## Record set
________________
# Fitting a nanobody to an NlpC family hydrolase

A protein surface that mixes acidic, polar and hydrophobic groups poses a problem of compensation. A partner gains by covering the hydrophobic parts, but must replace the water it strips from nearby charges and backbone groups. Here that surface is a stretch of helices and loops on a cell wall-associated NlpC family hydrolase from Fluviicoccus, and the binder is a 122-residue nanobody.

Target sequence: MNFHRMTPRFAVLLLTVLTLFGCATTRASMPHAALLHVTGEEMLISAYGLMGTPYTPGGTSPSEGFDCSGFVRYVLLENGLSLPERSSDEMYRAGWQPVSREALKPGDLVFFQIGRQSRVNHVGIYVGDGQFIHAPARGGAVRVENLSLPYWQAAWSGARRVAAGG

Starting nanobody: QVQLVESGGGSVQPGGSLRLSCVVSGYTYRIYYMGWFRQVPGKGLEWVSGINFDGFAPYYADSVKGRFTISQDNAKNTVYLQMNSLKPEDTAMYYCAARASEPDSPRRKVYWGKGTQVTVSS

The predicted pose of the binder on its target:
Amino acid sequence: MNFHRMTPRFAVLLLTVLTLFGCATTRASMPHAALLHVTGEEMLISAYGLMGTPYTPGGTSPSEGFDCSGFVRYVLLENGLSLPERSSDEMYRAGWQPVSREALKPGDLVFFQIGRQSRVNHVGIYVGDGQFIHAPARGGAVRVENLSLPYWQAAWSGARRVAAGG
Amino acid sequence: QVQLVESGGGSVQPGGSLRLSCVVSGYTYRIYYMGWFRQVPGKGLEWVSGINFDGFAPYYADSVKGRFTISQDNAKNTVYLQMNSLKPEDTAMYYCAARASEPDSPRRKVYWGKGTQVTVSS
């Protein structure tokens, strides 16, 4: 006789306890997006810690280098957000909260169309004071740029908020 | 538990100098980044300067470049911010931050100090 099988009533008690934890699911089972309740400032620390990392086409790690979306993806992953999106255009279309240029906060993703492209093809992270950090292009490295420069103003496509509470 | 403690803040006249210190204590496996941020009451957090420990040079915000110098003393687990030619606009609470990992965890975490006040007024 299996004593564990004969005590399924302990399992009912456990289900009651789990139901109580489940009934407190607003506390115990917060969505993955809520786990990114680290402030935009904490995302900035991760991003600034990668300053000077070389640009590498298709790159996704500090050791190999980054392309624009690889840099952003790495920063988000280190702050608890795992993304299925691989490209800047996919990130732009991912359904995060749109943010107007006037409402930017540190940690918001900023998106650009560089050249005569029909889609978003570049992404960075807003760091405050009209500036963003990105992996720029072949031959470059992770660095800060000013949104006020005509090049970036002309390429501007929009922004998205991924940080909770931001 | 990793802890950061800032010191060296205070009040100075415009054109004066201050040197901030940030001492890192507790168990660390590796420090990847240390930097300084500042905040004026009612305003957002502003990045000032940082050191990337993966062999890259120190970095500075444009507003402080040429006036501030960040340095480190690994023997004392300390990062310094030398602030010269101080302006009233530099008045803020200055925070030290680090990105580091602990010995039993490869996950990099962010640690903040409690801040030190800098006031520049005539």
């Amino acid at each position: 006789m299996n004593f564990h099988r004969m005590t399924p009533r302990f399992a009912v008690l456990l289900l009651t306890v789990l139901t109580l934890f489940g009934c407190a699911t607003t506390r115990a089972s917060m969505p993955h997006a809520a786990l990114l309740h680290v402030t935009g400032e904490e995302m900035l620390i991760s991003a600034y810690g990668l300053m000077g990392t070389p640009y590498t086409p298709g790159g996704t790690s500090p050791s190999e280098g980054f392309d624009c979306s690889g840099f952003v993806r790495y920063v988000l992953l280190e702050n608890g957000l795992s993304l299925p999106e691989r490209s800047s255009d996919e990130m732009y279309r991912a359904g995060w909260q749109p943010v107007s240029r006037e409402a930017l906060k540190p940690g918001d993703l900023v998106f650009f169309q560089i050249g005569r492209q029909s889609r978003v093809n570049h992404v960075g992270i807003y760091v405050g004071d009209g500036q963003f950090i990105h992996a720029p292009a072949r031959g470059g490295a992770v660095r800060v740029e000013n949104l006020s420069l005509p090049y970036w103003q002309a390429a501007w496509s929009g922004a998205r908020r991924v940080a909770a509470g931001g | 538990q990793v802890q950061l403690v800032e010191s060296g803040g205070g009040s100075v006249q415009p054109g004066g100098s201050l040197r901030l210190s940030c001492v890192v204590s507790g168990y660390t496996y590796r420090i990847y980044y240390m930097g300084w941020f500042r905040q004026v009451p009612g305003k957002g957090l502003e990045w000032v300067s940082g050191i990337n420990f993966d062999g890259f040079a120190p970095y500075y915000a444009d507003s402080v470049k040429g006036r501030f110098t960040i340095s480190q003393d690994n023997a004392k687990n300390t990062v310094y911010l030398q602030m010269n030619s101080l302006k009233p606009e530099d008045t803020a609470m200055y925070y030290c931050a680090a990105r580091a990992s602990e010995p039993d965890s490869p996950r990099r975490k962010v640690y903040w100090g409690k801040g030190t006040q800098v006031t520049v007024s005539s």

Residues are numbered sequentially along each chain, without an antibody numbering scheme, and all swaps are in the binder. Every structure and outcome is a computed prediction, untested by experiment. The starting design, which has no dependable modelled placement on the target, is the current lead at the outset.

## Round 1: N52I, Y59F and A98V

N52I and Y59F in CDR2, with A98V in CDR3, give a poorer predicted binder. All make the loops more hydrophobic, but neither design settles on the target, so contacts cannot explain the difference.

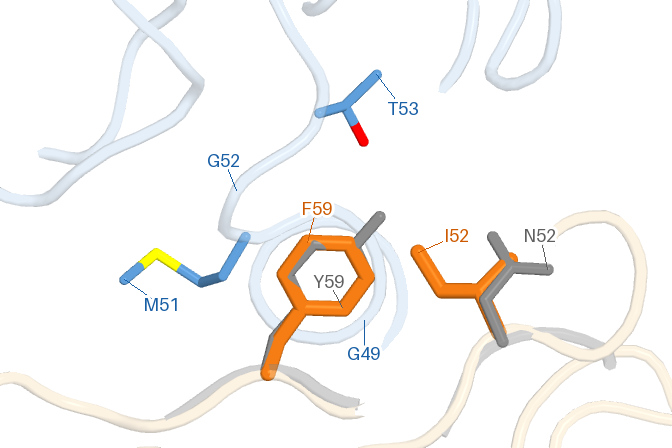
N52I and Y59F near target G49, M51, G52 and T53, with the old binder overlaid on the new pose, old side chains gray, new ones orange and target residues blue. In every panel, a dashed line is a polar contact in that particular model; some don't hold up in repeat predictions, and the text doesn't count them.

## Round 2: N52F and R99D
________________
## Exercise brief
All of the records above are to be written out exactly, minus their images.

## Answer section
# Fitting a nanobody to an NlpC family hydrolase

A protein surface that mixes acidic, polar and hydrophobic groups poses a problem of compensation. A partner gains by covering the hydrophobic parts, but must replace the water it strips from nearby charges and backbone groups. Here that surface is a stretch of helices and loops on a cell wall-associated NlpC family hydrolase from Fluviicoccus, and the binder is a 122-residue nanobody.

Target sequence: MNFHRMTPRFAVLLLTVLTLFGCATTRASMPHAALLHVTGEEMLISAYGLMGTPYTPGGTSPSEGFDCSGFVRYVLLENGLSLPERSSDEMYRAGWQPVSREALKPGDLVFFQIGRQSRVNHVGIYVGDGQFIHAPARGGAVRVENLSLPYWQAAWSGARRVAAGG

Starting nanobody: QVQLVESGGGSVQPGGSLRLSCVVSGYTYRIYYMGWFRQVPGKGLEWVSGINFDGFAPYYADSVKGRFTISQDNAKNTVYLQMNSLKPEDTAMYYCAARASEPDSPRRKVYWGKGTQVTVSS

The predicted pose of the binder on its target:
Amino acid sequence: MNFHRMTPRFAVLLLTVLTLFGCATTRASMPHAALLHVTGEEMLISAYGLMGTPYTPGGTSPSEGFDCSGFVRYVLLENGLSLPERSSDEMYRAGWQPVSREALKPGDLVFFQIGRQSRVNHVGIYVGDGQFIHAPARGGAVRVENLSLPYWQAAWSGARRVAAGG
Amino acid sequence: QVQLVESGGGSVQPGGSLRLSCVVSGYTYRIYYMGWFRQVPGKGLEWVSGINFDGFAPYYADSVKGRFTISQDNAKNTVYLQMNSLKPEDTAMYYCAARASEPDSPRRKVYWGKGTQVTVSS
């Protein structure tokens, strides 16, 4: 006789306890997006810690280098957000909260169309004071740029908020 | 538990100098980044300067470049911010931050100090 099988009533008690934890699911089972309740400032620390990392086409790690979306993806992953999106255009279309240029906060993703492209093809992270950090292009490295420069103003496509509470 | 403690803040006249210190204590496996941020009451957090420990040079915000110098003393687990030619606009609470990992965890975490006040007024 299996004593564990004969005590399924302990399992009912456990289900009651789990139901109580489940009934407190607003506390115990917060969505993955809520786990990114680290402030935009904490995302900035991760991003600034990668300053000077070389640009590498298709790159996704500090050791190999980054392309624009690889840099952003790495920063988000280190702050608890795992993304299925691989490209800047996919990130732009991912359904995060749109943010107007006037409402930017540190940690918001900023998106650009560089050249005569029909889609978003570049992404960075807003760091405050009209500036963003990105992996720029072949031959470059992770660095800060000013949104006020005509090049970036002309390429501007929009922004998205991924940080909770931001 | 990793802890950061800032010191060296205070009040100075415009054109004066201050040197901030940030001492890192507790168990660390590796420090990847240390930097300084500042905040004026009612305003957002502003990045000032940082050191990337993966062999890259120190970095500075444009507003402080040429006036501030960040340095480190690994023997004392300390990062310094030398602030010269101080302006009233530099008045803020200055925070030290680090990105580091602990010995039993490869996950990099962010640690903040409690801040030190800098006031520049005539």
């Amino acid at each position: 006789m299996n004593f564990h099988r004969m005590t399924p009533r302990f399992a009912v008690l456990l289900l009651t306890v789990l139901t109580l934890f489940g009934c407190a699911t607003t506390r115990a089972s917060m969505p993955h997006a809520a786990l990114l309740h680290v402030t935009g400032e904490e995302m900035l620390i991760s991003a600034y810690g990668l300053m000077g990392t070389p640009y590498t086409p298709g790159g996704t790690s500090p050791s190999e280098g980054f392309d624009c979306s690889g840099f952003v993806r790495y920063v988000l992953l280190e702050n608890g957000l795992s993304l299925p999106e691989r490209s800047s255009d996919e990130m732009y279309r991912a359904g995060w909260q749109p943010v107007s240029r006037e409402a930017l906060k540190p940690g918001d993703l900023v998106f650009f169309q560089i050249g005569r492209q029909s889609r978003v093809n570049h992404v960075g992270i807003y760091v405050g004071d009209g500036q963003f950090i990105h992996a720029p292009a072949r031959g470059g490295a992770v660095r800060v740029e000013n949104l006020s420069l005509p090049y970036w103003q002309a390429a501007w496509s929009g922004a998205r908020r991924v940080a909770a509470g931001g | 538990q990793v802890q950061l403690v800032e010191s060296g803040g205070g009040s100075v006249q415009p054109g004066g100098s201050l040197r901030l210190s940030c001492v890192v204590s507790g168990y660390t496996y590796r420090i990847y980044y240390m930097g300084w941020f500042r905040q004026v009451p009612g305003k957002g957090l502003e990045w000032v300067s940082g050191i990337n420990f993966d062999g890259f040079a120190p970095y500075y915000a444009d507003s402080v470049k040429g006036r501030f110098t960040i340095s480190q003393d690994n023997a004392k687990n300390t990062v310094y911010l030398q602030m010269n030619s101080l302006k009233p606009e530099d008045t803020a609470m200055y925070y030290c931050a680090a990105r580091a990992s602990e010995p039993d965890s490869p996950r990099r975490k962010v640690y903040w100090g409690k801040g030190t006040q800098v006031t520049v007024s005539s």

Residues are numbered sequentially along each chain, without an antibody numbering scheme, and all swaps are in the binder. Every structure and outcome is a computed prediction, untested by experiment. The starting design, which has no dependable modelled placement on the target, is the current lead at the outset.

## Round 1: N52I, Y59F and A98V

N52I and Y59F in CDR2, with A98V in CDR3, give a poorer predicted binder. All make the loops more hydrophobic, but neither design settles on the target, so contacts cannot explain the difference.

N52I and Y59F near target G49, M51, G52 and T53, with the old binder overlaid on the new pose, old side chains gray, new ones orange and target residues blue. In every panel, a dashed line is a polar contact in that particular model; some don't hold up in repeat predictions, and the text doesn't count them.

## Round 2: N52F and R99D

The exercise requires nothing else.